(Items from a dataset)
◆ ◆ ◆ ◆ ◆ ◆ ◆

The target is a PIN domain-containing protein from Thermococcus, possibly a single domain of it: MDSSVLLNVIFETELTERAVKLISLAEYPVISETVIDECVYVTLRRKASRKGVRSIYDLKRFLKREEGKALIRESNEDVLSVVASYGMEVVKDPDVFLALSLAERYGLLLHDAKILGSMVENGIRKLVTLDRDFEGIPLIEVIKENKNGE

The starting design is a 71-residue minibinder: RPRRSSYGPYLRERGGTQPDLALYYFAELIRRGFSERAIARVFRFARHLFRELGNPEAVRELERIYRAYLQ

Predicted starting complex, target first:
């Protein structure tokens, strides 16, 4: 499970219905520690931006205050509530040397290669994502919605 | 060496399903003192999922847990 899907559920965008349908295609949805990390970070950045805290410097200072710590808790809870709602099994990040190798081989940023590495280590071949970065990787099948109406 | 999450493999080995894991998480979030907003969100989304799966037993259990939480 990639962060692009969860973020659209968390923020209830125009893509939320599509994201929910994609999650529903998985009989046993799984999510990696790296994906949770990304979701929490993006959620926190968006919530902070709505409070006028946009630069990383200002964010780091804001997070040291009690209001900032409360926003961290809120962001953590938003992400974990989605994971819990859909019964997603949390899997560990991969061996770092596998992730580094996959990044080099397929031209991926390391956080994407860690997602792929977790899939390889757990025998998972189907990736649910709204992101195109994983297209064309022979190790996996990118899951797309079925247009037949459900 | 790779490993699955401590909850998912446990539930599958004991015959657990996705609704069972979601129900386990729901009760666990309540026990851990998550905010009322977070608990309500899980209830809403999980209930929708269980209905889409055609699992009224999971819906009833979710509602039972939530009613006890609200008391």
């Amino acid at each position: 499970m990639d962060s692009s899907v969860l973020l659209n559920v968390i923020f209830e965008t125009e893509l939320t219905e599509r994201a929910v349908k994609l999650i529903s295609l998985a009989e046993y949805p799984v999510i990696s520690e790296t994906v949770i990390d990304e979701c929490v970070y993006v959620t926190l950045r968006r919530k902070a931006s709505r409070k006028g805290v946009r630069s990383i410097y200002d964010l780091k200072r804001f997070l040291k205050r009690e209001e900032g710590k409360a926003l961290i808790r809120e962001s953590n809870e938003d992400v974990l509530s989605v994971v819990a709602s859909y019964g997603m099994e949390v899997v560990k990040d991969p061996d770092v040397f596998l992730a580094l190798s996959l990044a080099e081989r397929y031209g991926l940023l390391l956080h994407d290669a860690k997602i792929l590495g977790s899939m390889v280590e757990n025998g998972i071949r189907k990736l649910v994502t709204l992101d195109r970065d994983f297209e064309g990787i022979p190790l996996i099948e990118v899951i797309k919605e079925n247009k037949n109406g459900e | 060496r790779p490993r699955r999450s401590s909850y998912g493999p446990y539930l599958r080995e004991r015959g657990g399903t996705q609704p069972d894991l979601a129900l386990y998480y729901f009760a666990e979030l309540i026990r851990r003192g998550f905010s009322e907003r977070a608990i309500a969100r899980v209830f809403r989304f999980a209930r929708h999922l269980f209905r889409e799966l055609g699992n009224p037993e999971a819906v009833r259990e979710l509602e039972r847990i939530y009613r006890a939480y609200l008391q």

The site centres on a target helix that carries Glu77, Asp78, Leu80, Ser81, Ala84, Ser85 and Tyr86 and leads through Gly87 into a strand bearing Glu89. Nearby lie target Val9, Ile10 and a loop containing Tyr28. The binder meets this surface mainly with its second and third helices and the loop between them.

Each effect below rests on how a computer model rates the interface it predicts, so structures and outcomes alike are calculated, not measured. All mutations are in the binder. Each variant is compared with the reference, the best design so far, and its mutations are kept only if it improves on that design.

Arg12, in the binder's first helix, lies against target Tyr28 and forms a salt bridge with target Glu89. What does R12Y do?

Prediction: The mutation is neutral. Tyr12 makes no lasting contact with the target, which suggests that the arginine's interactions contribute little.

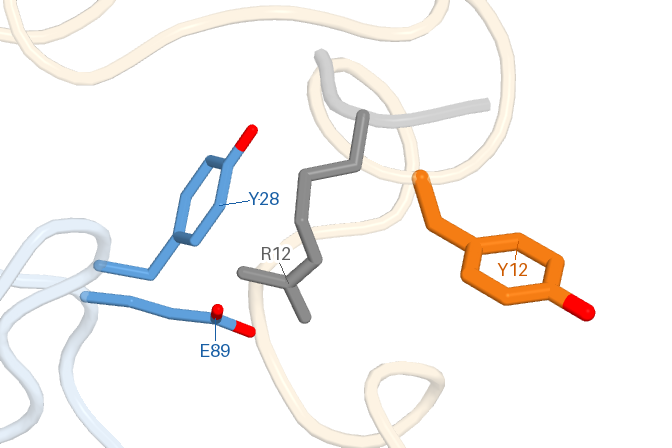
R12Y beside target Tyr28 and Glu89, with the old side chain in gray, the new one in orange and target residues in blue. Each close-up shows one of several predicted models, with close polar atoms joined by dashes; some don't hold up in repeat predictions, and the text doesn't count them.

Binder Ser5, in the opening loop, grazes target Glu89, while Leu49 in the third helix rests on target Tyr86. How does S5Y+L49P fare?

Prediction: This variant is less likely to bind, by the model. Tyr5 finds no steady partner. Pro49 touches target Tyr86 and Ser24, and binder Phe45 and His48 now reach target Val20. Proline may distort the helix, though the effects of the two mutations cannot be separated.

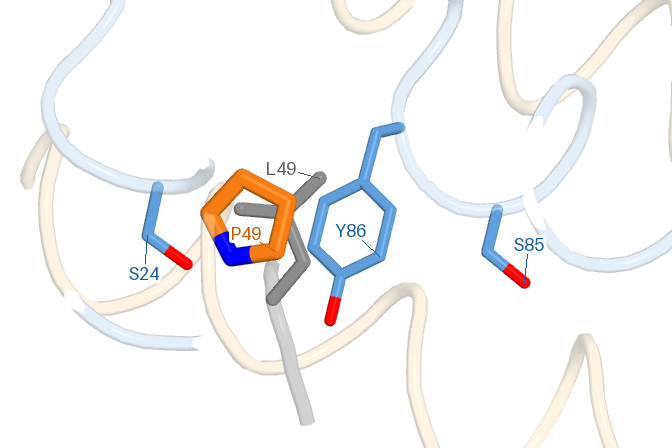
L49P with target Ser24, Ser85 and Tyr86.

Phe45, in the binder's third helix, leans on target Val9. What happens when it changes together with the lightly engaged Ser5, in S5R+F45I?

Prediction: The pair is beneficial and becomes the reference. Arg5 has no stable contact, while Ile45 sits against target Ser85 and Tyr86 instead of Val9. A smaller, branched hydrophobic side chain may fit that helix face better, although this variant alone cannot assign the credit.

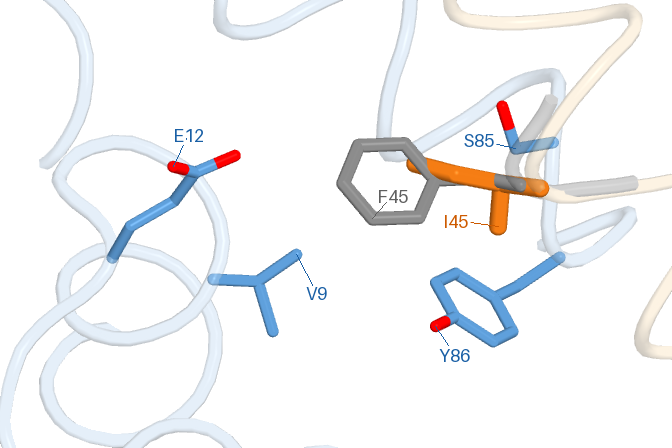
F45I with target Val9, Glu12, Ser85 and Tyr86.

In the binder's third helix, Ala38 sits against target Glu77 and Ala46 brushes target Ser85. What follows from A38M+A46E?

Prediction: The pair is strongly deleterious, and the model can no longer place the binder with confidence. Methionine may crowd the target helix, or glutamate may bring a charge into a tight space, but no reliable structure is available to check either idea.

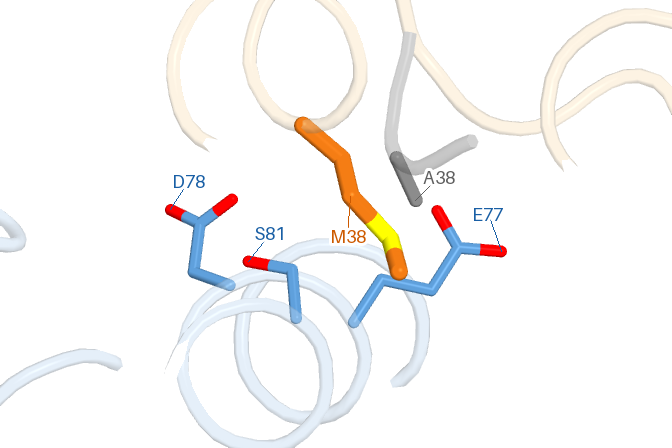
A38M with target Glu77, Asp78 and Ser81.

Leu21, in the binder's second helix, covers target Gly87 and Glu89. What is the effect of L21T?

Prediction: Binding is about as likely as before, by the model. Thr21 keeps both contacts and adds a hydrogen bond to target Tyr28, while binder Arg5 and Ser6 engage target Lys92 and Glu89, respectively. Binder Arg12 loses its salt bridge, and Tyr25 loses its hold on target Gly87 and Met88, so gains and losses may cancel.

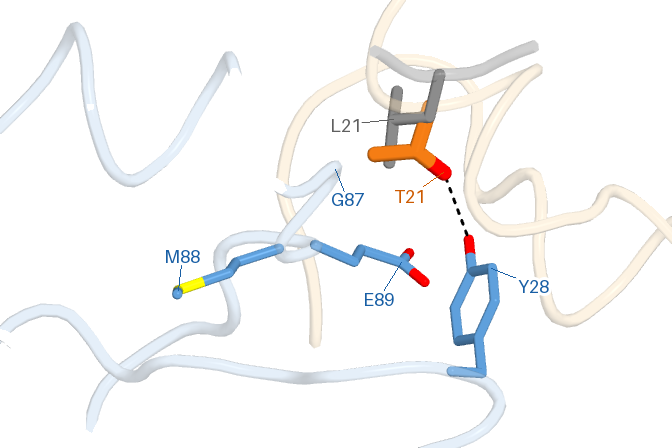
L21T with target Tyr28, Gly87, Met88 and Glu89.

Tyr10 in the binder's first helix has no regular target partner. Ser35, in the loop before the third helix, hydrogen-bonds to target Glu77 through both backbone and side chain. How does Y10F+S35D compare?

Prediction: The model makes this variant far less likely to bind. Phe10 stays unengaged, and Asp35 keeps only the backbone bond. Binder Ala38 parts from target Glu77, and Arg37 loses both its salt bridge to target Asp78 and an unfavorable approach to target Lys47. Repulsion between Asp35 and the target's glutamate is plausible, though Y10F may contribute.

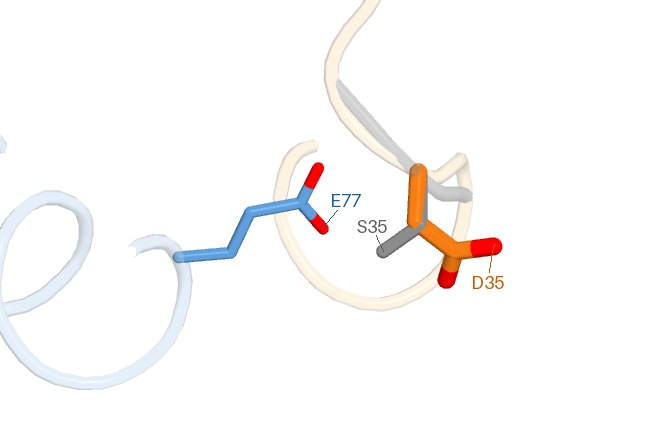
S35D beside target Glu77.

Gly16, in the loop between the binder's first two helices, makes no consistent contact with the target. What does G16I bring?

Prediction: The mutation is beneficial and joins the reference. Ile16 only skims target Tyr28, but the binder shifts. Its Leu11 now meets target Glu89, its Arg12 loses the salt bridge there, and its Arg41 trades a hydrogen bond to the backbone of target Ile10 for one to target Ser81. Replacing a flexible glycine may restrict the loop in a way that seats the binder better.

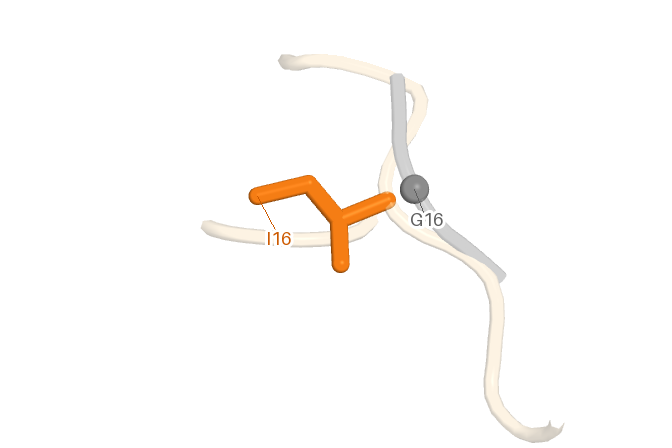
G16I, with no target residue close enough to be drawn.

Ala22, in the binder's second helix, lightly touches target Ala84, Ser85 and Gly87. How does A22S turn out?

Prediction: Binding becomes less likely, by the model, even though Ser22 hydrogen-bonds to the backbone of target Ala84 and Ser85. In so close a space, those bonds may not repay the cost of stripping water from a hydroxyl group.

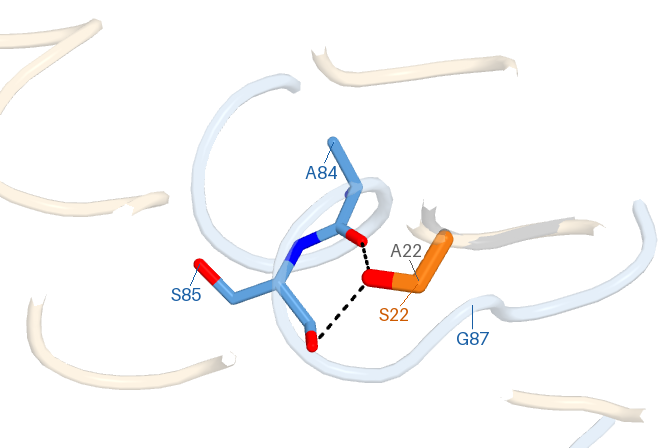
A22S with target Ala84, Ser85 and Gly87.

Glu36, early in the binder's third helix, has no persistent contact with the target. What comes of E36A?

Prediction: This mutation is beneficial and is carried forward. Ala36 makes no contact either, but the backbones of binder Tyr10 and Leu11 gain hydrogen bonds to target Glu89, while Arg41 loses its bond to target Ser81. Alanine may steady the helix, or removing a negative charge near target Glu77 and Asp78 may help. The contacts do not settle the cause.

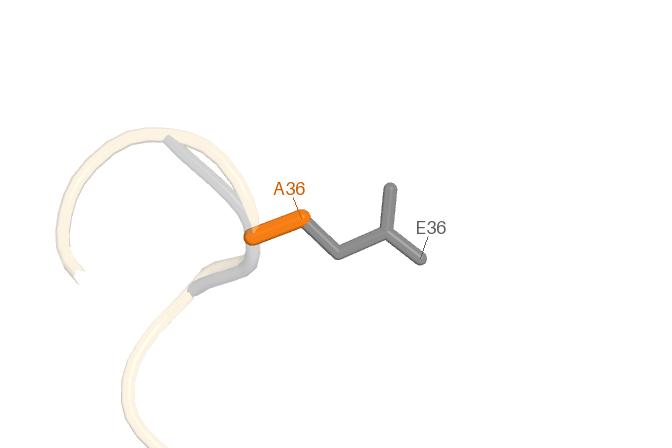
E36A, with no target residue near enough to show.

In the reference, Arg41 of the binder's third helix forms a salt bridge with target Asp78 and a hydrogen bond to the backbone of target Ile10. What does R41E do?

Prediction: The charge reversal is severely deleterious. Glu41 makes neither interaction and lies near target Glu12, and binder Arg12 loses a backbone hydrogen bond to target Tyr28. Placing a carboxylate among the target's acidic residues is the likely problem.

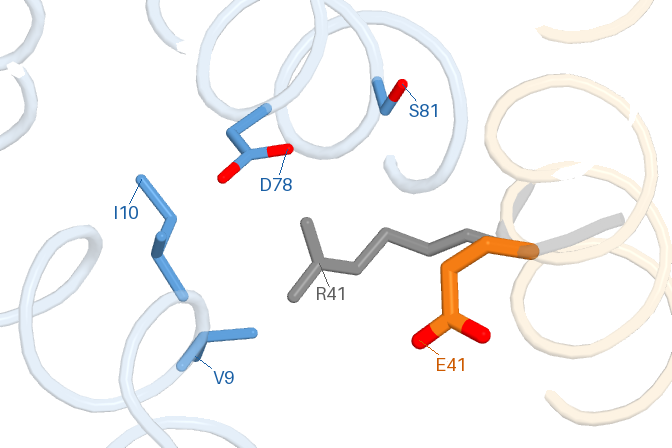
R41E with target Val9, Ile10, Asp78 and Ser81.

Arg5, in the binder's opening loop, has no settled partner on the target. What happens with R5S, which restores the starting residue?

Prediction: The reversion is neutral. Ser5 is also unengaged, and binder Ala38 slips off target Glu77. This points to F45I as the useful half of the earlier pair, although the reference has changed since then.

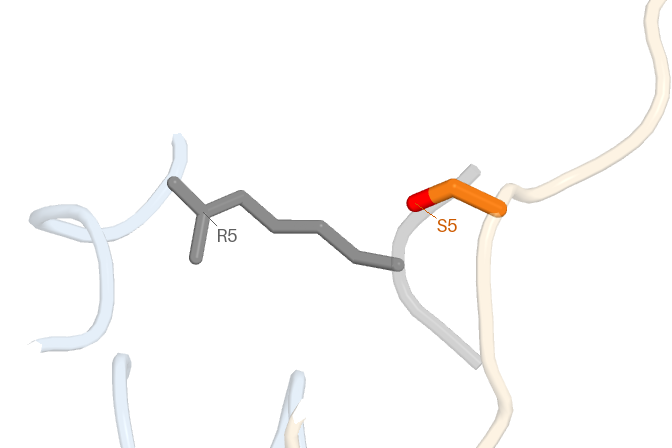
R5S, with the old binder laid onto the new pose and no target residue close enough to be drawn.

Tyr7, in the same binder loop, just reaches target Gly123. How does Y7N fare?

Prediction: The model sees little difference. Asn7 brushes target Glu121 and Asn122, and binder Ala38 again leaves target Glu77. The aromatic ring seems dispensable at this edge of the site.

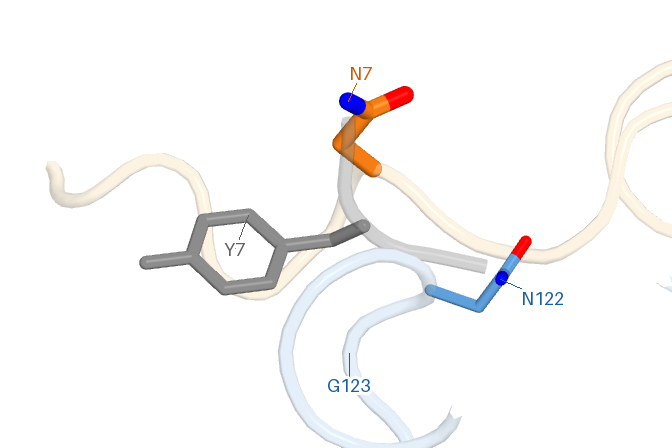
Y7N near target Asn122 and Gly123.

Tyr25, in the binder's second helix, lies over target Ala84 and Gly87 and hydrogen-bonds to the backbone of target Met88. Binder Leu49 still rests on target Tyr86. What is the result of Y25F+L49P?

◆ ◆ ◆ ◆ ◆ ◆ ◆

Having output the line that contains "Predicted starting complex, target", stop. Every line before it, back to the first line of the data, must be reproduced exactly.

[Result of this task]
The target is a PIN domain-containing protein from Thermococcus, possibly a single domain of it: MDSSVLLNVIFETELTERAVKLISLAEYPVISETVIDECVYVTLRRKASRKGVRSIYDLKRFLKREEGKALIRESNEDVLSVVASYGMEVVKDPDVFLALSLAERYGLLLHDAKILGSMVENGIRKLVTLDRDFEGIPLIEVIKENKNGE

The starting design is a 71-residue minibinder: RPRRSSYGPYLRERGGTQPDLALYYFAELIRRGFSERAIARVFRFARHLFRELGNPEAVRELERIYRAYLQ

Predicted starting complex, target first:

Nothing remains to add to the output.